E por fim — last but no least — fechando a coletânea com chave de ouro, Accioly Netto nos dá o seu conto “O tamborim”, que já era meu conhecido e agora, relido fora da desarrumação das páginas da revista, ainda parece melhor. O drama do garoto que sonhava com um tamborim, e a crueldade de arrepiar, embora inconsciente, dos pequenos assassinos do gato, e outra espécie de crueldade, — essa bestial e conscientíssima — do bodegueiro malvado, e a sentença de trabalho forçado que o pequeno cumpriu como uma dívida, e o doce e triste fim do Dico, na terça-feira de carnaval, enterrado com o seu tamborim. Tudo isso contado com a leveza, a precisão delicada, indispensáveis a quem lida com coisas da infância.

Concluído o livro — fica na gente uma certa angústia — angústia revivida da infância, que é realmente um tempo de tragédias e lágrimas, não o sonho idílico do pobre Casimiro, atrás das asas ligeiras das borboletas azuis.
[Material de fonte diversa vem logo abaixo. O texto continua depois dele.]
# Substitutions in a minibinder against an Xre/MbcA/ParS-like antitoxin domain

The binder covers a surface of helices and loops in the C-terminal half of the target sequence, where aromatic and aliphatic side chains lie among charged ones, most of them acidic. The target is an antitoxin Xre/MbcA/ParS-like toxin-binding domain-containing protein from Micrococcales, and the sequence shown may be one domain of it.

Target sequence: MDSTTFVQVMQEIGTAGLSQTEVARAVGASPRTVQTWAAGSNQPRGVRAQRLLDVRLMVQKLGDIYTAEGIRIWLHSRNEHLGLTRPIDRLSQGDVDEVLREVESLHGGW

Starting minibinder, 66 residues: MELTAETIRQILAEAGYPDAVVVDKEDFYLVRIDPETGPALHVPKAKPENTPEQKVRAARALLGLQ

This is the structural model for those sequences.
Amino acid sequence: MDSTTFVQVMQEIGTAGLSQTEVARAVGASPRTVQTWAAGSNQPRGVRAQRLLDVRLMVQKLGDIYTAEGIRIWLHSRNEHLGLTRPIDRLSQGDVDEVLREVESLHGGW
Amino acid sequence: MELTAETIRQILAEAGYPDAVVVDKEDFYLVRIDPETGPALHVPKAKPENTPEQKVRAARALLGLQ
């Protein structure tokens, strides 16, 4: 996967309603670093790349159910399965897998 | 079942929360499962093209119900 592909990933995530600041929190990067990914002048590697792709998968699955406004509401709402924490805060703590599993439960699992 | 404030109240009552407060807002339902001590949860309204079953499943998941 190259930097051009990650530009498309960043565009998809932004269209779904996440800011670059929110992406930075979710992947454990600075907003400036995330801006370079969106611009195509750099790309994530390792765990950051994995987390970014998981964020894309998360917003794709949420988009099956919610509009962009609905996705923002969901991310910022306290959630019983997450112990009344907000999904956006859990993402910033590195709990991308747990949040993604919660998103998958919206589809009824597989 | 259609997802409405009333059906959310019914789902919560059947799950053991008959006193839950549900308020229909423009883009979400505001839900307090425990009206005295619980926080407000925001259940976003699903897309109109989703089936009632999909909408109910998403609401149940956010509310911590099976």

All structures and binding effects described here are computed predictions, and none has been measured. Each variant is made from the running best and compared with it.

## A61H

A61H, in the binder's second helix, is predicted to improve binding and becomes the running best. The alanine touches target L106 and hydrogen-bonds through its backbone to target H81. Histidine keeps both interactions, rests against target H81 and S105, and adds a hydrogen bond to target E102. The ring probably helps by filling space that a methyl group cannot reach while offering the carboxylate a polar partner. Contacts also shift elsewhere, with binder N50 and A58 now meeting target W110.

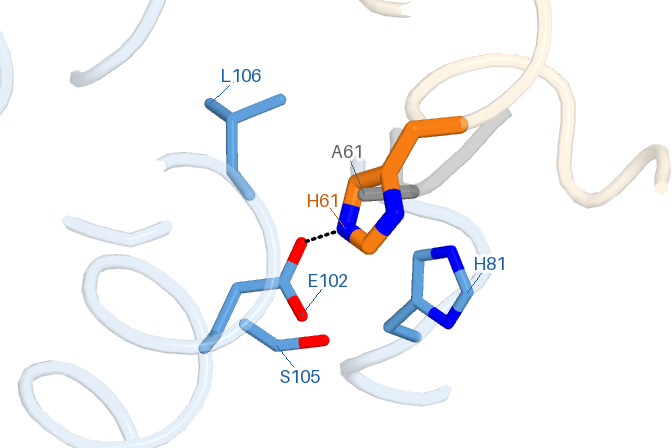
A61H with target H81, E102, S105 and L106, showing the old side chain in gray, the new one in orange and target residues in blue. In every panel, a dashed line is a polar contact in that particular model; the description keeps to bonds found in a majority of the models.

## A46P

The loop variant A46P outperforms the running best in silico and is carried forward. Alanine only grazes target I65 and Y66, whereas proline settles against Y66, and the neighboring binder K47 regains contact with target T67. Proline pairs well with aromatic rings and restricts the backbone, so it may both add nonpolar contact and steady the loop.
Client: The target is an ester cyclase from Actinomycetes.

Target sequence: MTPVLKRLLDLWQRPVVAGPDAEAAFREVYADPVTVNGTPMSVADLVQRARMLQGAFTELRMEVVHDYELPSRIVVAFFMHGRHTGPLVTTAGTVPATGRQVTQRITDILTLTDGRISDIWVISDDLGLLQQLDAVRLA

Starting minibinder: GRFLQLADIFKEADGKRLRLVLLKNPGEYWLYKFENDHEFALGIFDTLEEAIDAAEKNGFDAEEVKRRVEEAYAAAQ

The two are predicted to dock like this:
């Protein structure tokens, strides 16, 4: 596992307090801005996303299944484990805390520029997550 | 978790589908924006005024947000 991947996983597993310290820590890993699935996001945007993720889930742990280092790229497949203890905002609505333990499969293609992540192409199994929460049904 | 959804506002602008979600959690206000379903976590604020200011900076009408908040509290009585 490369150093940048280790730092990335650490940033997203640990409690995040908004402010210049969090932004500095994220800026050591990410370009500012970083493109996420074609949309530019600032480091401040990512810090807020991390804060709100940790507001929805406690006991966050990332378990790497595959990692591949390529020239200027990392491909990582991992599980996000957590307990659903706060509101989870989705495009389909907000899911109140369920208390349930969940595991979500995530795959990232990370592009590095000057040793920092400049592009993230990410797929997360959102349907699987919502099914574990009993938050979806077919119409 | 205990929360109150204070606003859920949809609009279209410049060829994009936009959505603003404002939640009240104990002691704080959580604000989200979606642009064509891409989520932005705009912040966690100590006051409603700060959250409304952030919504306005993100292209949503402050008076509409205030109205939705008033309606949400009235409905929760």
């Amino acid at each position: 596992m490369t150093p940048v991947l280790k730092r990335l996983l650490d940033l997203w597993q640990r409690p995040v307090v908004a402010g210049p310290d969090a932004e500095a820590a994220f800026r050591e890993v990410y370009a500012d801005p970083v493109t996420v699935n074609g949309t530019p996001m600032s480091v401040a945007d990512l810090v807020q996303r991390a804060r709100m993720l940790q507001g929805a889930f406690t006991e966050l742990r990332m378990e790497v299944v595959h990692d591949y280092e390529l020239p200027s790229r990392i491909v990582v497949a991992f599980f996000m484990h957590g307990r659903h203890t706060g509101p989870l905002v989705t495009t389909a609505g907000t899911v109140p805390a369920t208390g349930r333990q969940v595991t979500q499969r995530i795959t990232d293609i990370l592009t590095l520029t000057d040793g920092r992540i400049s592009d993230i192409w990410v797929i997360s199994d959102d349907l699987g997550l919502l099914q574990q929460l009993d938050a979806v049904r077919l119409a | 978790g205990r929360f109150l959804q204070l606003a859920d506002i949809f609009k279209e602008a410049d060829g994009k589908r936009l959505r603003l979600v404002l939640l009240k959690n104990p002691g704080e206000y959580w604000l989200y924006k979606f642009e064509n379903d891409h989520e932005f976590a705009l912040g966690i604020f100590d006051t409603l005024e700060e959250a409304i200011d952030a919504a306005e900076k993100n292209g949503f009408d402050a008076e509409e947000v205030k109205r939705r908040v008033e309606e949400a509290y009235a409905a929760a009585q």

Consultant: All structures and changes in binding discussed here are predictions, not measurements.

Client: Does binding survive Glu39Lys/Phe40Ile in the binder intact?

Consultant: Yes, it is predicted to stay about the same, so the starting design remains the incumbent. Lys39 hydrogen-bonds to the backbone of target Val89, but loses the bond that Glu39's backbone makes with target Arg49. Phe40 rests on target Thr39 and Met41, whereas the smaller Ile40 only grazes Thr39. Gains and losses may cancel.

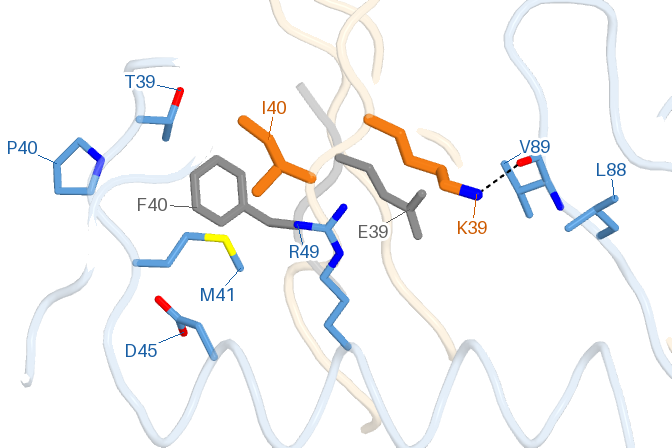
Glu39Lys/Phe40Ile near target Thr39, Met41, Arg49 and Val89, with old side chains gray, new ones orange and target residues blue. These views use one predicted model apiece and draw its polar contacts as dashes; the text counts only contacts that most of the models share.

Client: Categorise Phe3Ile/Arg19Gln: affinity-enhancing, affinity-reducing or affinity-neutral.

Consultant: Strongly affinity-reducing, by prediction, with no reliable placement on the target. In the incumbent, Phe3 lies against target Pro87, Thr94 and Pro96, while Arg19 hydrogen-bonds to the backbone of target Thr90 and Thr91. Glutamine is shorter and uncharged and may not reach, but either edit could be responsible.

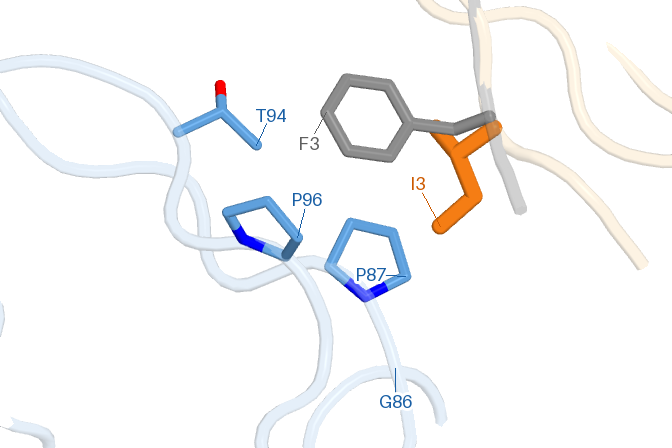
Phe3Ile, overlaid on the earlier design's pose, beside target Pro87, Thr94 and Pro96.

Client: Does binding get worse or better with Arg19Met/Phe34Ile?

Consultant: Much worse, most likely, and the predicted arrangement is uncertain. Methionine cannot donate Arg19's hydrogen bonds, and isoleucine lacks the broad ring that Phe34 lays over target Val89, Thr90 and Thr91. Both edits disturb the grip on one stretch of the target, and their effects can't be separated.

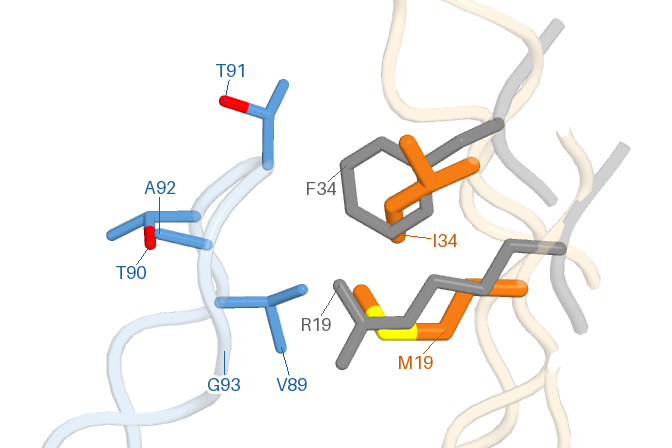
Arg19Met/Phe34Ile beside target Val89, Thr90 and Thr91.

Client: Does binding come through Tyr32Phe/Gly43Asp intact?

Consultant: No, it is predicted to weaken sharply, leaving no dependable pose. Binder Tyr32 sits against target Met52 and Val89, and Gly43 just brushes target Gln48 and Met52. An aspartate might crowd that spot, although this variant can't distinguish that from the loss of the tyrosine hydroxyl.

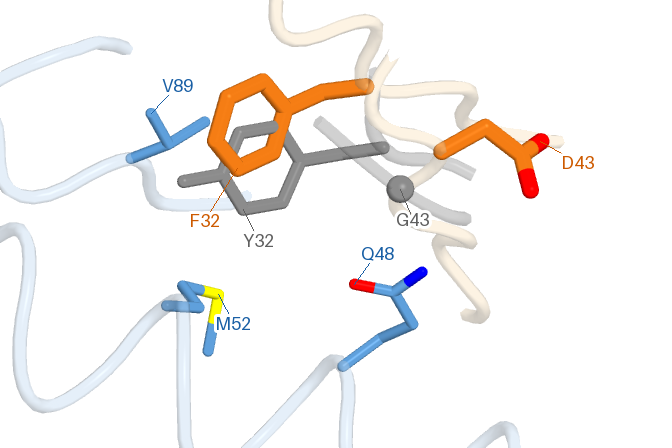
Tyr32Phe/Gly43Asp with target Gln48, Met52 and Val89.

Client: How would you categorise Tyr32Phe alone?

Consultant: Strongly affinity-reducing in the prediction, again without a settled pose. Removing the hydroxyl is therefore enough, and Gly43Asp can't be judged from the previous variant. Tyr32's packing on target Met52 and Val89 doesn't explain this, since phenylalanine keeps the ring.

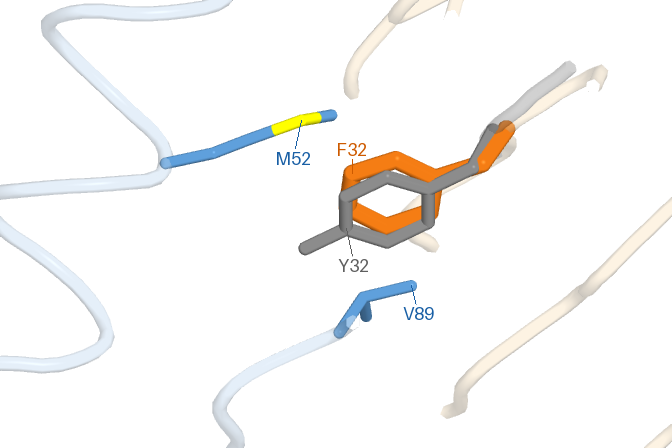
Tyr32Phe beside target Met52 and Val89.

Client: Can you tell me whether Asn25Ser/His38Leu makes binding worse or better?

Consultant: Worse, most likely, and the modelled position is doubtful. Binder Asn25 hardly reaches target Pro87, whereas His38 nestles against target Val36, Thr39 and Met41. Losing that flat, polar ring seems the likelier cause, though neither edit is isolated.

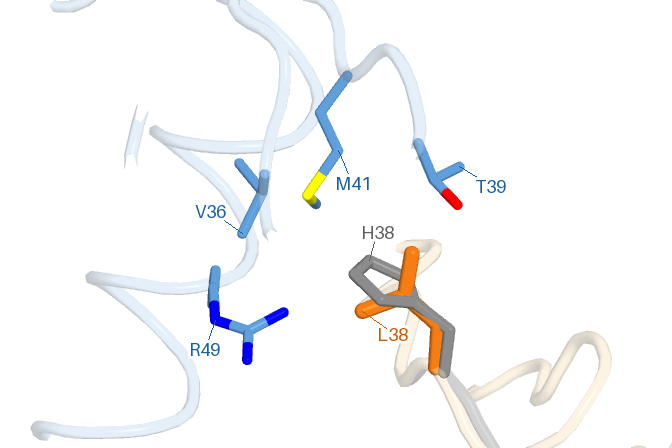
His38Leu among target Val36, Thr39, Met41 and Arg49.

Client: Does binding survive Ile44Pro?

E no fechar do volume lembrou-nos agora a omissão que não conseguíramos fixar no princípio destas notas: por que nela não aparece um único nome de mulher? Afinal a mulher é por definição a intérprete especializada da infância. Não digo isso porque me candidate — nada teria que prestasse no gênero para oferecer à coletânea de Herberto Sales. Mas as outras — tanta mulher escrevendo tão bem neste Brasil, será que nenhuma se arriscou ao tema? Não deixa de ser curioso.